▸ Work to be completed: Pull each line holding the word "against" from the data.

▸ Material provided:
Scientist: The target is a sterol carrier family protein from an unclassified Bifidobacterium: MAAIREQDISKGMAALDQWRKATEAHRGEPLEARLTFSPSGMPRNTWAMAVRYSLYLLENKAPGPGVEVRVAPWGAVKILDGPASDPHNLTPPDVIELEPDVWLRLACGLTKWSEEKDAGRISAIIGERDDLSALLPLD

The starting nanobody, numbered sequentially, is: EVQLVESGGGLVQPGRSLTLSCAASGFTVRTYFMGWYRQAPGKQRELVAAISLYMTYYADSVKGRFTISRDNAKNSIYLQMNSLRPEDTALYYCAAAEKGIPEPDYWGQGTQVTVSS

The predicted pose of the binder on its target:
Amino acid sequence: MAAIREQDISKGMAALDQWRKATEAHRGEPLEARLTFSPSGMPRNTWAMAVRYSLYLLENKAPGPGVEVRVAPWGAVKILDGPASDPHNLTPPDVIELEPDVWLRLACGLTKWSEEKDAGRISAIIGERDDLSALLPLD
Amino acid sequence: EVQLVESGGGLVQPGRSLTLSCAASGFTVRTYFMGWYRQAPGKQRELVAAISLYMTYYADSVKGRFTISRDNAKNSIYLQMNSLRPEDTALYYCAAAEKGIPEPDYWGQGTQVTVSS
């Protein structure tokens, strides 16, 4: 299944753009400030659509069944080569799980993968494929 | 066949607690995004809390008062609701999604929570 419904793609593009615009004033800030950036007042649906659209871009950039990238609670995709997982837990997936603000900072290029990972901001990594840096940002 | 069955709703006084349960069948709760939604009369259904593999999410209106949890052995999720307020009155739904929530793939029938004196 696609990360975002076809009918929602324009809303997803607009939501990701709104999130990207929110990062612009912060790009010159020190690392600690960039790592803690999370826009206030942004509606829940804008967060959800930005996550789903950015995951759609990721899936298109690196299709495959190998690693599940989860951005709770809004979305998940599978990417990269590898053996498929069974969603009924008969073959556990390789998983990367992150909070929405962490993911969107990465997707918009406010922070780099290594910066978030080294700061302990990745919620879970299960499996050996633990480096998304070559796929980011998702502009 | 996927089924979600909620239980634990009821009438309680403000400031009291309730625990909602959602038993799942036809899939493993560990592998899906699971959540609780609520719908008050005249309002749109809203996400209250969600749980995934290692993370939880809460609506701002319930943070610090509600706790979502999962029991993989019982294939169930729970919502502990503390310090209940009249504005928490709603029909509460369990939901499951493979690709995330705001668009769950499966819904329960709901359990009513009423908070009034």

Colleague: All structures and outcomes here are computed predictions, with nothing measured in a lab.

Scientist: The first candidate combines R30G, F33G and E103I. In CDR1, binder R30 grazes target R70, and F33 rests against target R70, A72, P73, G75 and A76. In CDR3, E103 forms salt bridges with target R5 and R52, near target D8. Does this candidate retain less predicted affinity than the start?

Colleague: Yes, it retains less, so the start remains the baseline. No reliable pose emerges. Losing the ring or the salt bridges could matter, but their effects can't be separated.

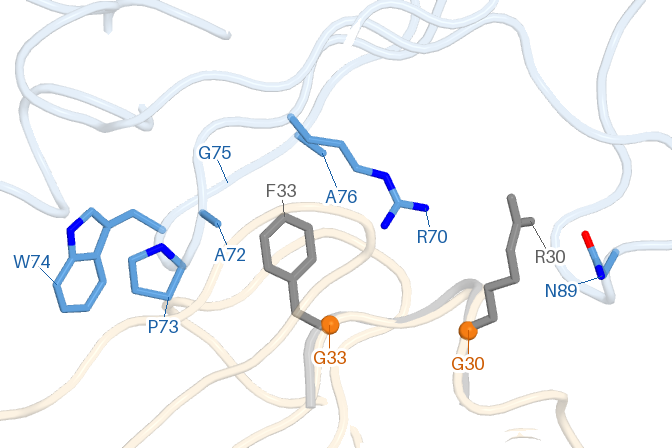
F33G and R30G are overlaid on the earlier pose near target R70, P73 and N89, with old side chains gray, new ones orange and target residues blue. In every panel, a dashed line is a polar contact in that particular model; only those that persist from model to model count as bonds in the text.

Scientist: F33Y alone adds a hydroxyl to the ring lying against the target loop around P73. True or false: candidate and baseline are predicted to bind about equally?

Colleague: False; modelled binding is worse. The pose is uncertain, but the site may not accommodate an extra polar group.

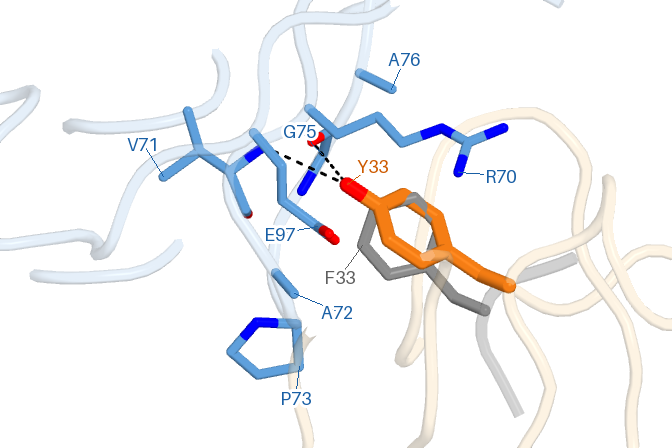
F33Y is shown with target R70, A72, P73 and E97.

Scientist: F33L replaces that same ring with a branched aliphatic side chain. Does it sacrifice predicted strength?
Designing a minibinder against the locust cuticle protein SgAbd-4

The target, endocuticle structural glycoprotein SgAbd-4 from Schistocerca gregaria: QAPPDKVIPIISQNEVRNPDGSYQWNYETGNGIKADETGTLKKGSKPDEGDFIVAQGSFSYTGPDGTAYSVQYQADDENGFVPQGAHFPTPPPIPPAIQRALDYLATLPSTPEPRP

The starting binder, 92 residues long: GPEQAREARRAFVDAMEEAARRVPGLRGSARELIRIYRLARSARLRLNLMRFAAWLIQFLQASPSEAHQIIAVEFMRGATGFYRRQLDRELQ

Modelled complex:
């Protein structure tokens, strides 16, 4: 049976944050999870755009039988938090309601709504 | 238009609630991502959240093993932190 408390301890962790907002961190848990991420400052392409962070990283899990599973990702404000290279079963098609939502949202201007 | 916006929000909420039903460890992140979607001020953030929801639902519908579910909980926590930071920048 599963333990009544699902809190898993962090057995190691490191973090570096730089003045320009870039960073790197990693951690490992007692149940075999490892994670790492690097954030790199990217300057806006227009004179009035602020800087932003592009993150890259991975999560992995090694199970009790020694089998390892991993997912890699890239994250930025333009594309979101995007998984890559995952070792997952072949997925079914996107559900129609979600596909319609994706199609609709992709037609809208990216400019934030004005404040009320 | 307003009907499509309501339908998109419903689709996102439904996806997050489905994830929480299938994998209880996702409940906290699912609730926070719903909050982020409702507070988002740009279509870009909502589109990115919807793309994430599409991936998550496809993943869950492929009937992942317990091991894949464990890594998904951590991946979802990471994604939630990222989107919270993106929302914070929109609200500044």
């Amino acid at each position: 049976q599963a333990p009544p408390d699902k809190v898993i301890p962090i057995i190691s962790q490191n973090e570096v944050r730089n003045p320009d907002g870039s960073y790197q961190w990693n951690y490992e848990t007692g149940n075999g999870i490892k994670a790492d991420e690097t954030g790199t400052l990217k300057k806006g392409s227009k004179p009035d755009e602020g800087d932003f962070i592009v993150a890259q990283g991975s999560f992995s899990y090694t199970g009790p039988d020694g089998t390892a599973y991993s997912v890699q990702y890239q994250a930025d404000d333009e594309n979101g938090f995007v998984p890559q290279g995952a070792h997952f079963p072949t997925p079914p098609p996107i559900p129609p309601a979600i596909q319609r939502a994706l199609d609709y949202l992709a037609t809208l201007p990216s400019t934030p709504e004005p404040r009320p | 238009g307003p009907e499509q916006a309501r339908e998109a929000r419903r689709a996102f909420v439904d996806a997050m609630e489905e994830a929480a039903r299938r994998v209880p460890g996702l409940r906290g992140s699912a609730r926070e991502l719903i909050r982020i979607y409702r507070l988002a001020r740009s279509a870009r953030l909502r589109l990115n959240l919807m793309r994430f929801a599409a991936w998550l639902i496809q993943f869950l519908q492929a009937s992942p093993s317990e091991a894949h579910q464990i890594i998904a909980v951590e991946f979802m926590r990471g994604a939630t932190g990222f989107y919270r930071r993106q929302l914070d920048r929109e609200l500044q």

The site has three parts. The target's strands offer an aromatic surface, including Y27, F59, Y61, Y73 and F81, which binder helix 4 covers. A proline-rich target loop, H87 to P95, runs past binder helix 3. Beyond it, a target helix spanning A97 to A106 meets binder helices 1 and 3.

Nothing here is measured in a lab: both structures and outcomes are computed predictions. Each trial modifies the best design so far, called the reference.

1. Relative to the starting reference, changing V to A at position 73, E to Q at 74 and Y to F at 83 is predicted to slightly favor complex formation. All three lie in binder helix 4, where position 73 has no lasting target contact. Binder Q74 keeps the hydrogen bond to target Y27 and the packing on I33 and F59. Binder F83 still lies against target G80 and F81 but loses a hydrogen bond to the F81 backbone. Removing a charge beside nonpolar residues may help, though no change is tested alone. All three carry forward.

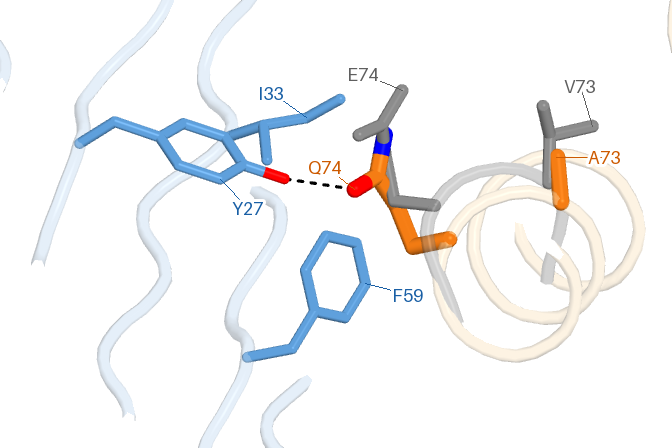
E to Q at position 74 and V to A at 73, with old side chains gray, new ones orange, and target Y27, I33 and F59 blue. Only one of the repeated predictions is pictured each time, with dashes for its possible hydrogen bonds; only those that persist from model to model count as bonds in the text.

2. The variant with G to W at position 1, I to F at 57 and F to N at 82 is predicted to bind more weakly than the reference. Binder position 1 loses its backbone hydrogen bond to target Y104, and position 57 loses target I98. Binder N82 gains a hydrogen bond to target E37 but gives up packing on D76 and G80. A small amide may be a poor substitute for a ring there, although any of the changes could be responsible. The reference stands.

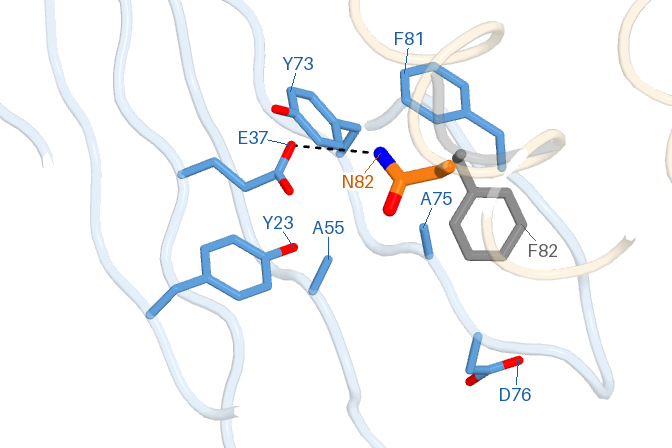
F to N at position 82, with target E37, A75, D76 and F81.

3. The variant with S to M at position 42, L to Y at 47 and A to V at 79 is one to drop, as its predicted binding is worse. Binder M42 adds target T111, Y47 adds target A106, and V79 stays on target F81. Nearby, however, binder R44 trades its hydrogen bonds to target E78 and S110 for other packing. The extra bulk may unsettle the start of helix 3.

▸ Result of this task:
Scientist: The first candidate combines R30G, F33G and E103I. In CDR1, binder R30 grazes target R70, and F33 rests against target R70, A72, P73, G75 and A76. In CDR3, E103 forms salt bridges with target R5 and R52, near target D8. Does this candidate retain less predicted affinity than the start?
Scientist: F33Y alone adds a hydroxyl to the ring lying against the target loop around P73. True or false: candidate and baseline are predicted to bind about equally?
Designing a minibinder against the locust cuticle protein SgAbd-4
1. Relative to the starting reference, changing V to A at position 73, E to Q at 74 and Y to F at 83 is predicted to slightly favor complex formation. All three lie in binder helix 4, where position 73 has no lasting target contact. Binder Q74 keeps the hydrogen bond to target Y27 and the packing on I33 and F59. Binder F83 still lies against target G80 and F81 but loses a hydrogen bond to the F81 backbone. Removing a charge beside nonpolar residues may help, though no change is tested alone. All three carry forward.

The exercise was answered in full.